Records drawn from a dataset:
= Beginning of Section =
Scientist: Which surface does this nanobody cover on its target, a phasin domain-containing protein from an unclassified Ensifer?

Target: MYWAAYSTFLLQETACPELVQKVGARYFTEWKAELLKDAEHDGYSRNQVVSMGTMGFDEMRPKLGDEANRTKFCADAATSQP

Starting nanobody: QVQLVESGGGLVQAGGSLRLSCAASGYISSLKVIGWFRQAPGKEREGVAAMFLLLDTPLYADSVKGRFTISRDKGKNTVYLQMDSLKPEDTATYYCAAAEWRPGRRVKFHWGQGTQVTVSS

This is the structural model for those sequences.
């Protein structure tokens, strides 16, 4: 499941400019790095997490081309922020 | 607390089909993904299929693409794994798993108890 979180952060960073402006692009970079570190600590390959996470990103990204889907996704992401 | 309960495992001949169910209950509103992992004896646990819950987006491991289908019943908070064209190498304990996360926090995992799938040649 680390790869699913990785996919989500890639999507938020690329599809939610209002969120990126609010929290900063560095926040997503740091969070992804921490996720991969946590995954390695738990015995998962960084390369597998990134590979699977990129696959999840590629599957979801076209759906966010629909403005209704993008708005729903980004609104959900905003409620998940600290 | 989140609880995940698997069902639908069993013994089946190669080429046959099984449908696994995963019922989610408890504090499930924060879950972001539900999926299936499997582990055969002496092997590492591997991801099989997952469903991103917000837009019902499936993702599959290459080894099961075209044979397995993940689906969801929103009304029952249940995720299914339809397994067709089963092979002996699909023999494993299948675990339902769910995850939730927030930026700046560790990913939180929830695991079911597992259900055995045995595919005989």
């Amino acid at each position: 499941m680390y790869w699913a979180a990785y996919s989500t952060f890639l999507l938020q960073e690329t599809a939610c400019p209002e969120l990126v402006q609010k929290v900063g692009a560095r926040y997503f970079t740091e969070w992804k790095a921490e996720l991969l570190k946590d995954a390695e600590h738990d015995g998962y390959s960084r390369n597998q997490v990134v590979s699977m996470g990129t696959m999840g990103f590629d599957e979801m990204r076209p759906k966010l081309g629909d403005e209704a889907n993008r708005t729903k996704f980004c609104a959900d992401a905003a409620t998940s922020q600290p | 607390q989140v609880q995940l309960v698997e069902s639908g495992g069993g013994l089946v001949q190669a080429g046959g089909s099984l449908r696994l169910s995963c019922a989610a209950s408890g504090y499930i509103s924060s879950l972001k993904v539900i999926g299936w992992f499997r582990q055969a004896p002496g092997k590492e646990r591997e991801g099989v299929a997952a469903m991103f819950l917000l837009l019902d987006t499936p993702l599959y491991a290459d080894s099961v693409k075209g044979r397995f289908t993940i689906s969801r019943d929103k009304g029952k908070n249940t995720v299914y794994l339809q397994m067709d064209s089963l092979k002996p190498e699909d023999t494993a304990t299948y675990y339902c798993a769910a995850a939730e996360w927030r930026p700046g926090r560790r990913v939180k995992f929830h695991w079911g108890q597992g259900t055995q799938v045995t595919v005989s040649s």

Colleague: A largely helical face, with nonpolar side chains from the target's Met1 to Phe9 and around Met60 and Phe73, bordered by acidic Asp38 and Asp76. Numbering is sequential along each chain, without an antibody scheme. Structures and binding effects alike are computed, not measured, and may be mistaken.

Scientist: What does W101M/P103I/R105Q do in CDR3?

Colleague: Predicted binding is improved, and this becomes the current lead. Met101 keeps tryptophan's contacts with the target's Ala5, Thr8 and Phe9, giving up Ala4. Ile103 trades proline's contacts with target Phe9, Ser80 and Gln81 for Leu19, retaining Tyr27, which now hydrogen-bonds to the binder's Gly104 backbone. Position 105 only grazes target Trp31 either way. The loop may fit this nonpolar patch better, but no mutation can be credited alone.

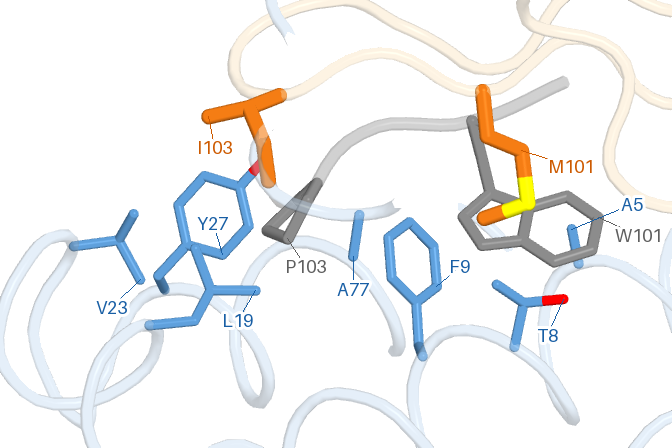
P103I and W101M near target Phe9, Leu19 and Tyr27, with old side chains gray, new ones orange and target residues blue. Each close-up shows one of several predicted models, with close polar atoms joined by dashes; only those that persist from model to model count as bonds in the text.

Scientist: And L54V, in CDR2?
= End of Section =
= Beginning of Section =
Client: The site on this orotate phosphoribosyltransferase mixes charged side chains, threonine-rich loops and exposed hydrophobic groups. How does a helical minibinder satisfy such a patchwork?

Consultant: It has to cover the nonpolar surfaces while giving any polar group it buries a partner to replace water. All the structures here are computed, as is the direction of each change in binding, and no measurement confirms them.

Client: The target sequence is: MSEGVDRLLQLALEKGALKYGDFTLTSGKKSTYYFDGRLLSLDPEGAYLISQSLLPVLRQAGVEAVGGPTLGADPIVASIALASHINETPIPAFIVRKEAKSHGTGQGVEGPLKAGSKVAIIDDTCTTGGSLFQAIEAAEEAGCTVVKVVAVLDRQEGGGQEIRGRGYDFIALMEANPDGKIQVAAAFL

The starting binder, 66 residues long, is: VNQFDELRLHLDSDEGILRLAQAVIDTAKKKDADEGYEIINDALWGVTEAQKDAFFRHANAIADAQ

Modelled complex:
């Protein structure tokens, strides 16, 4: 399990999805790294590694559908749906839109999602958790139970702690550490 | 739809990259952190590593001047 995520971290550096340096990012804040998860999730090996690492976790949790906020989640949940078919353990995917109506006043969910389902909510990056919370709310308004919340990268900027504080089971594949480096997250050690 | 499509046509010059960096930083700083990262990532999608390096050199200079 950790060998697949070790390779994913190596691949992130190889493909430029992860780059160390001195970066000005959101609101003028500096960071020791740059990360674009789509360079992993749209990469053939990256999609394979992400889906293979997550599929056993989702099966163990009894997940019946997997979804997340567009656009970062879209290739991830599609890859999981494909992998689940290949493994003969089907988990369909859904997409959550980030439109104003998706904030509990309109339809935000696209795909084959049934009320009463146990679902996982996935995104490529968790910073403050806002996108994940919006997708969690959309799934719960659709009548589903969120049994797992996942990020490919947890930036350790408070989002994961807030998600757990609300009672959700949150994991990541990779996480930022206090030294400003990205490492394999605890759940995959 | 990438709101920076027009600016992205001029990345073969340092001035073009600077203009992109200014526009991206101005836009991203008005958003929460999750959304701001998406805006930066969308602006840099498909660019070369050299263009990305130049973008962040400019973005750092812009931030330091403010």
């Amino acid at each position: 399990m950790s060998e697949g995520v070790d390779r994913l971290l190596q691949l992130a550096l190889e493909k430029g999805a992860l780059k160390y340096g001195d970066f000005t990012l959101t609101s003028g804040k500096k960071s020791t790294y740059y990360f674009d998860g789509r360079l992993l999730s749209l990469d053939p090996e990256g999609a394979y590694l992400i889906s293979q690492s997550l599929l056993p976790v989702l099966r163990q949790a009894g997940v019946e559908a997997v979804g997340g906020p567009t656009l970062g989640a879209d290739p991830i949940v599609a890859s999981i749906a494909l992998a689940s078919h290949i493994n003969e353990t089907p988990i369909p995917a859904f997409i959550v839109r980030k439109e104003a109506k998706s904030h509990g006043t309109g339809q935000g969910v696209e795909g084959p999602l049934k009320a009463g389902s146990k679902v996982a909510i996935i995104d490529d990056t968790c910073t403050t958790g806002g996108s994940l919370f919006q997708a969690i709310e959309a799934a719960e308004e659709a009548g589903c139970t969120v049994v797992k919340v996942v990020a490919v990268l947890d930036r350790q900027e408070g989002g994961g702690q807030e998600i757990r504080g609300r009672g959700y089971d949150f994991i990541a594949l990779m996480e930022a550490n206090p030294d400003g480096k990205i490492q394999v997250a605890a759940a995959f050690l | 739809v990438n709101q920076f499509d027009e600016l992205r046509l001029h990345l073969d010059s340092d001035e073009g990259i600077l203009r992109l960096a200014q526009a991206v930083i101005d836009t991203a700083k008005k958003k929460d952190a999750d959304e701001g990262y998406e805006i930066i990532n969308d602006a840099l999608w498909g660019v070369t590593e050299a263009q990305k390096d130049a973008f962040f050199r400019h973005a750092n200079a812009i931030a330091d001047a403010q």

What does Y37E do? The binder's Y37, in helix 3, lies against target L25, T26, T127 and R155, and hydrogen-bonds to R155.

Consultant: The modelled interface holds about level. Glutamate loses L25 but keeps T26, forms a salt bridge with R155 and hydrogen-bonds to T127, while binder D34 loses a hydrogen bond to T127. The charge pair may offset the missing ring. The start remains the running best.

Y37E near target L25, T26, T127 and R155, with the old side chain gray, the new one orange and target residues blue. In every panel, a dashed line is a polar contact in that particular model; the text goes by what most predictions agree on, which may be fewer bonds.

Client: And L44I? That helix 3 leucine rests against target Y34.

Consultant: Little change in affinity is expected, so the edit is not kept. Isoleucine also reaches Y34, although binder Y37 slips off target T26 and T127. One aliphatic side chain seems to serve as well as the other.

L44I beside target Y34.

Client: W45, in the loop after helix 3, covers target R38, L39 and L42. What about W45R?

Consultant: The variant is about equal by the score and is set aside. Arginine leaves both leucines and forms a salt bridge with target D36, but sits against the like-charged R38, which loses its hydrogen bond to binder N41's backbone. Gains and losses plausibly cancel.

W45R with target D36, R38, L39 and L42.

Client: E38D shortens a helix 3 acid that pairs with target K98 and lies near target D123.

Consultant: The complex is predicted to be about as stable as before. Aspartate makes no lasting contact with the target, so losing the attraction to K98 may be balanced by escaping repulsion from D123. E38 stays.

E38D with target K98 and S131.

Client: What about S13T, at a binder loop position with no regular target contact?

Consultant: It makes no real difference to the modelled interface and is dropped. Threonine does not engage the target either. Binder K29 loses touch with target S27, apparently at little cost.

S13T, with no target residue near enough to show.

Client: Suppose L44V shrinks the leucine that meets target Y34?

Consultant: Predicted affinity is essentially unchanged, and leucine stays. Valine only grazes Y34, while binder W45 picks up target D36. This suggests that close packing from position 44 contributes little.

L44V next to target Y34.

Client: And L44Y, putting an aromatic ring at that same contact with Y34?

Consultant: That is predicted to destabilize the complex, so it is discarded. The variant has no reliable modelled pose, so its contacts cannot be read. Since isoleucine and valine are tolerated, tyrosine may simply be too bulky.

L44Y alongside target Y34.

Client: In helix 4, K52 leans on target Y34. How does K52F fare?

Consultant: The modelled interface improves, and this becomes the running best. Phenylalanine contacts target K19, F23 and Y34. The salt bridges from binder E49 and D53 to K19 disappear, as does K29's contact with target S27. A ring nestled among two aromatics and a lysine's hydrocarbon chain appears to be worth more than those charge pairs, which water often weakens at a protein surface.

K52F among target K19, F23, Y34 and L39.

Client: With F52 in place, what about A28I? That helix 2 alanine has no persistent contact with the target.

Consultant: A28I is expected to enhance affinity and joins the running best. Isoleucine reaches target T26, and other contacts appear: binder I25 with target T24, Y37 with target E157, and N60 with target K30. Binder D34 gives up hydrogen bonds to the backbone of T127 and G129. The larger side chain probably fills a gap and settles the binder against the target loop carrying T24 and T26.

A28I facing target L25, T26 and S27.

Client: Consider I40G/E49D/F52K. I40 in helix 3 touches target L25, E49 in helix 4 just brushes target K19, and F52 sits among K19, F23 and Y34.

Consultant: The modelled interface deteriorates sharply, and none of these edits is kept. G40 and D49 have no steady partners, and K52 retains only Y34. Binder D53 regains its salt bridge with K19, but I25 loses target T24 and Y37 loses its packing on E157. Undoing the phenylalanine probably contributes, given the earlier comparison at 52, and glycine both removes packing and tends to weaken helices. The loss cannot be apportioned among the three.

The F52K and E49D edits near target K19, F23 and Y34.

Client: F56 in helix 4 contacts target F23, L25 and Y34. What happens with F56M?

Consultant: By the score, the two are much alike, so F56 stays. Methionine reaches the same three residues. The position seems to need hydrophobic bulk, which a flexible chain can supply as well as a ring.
= End of Section =
Action item: Where in the entries above does the word "close" appear? Copy each line that has it.

Answer box:
P103I and W101M near target Phe9, Leu19 and Tyr27, with old side chains gray, new ones orange and target residues blue. Each close-up shows one of several predicted models, with close polar atoms joined by dashes; only those that persist from model to model count as bonds in the text.
Consultant: Predicted affinity is essentially unchanged, and leucine stays. Valine only grazes Y34, while binder W45 picks up target D36. This suggests that close packing from position 44 contributes little.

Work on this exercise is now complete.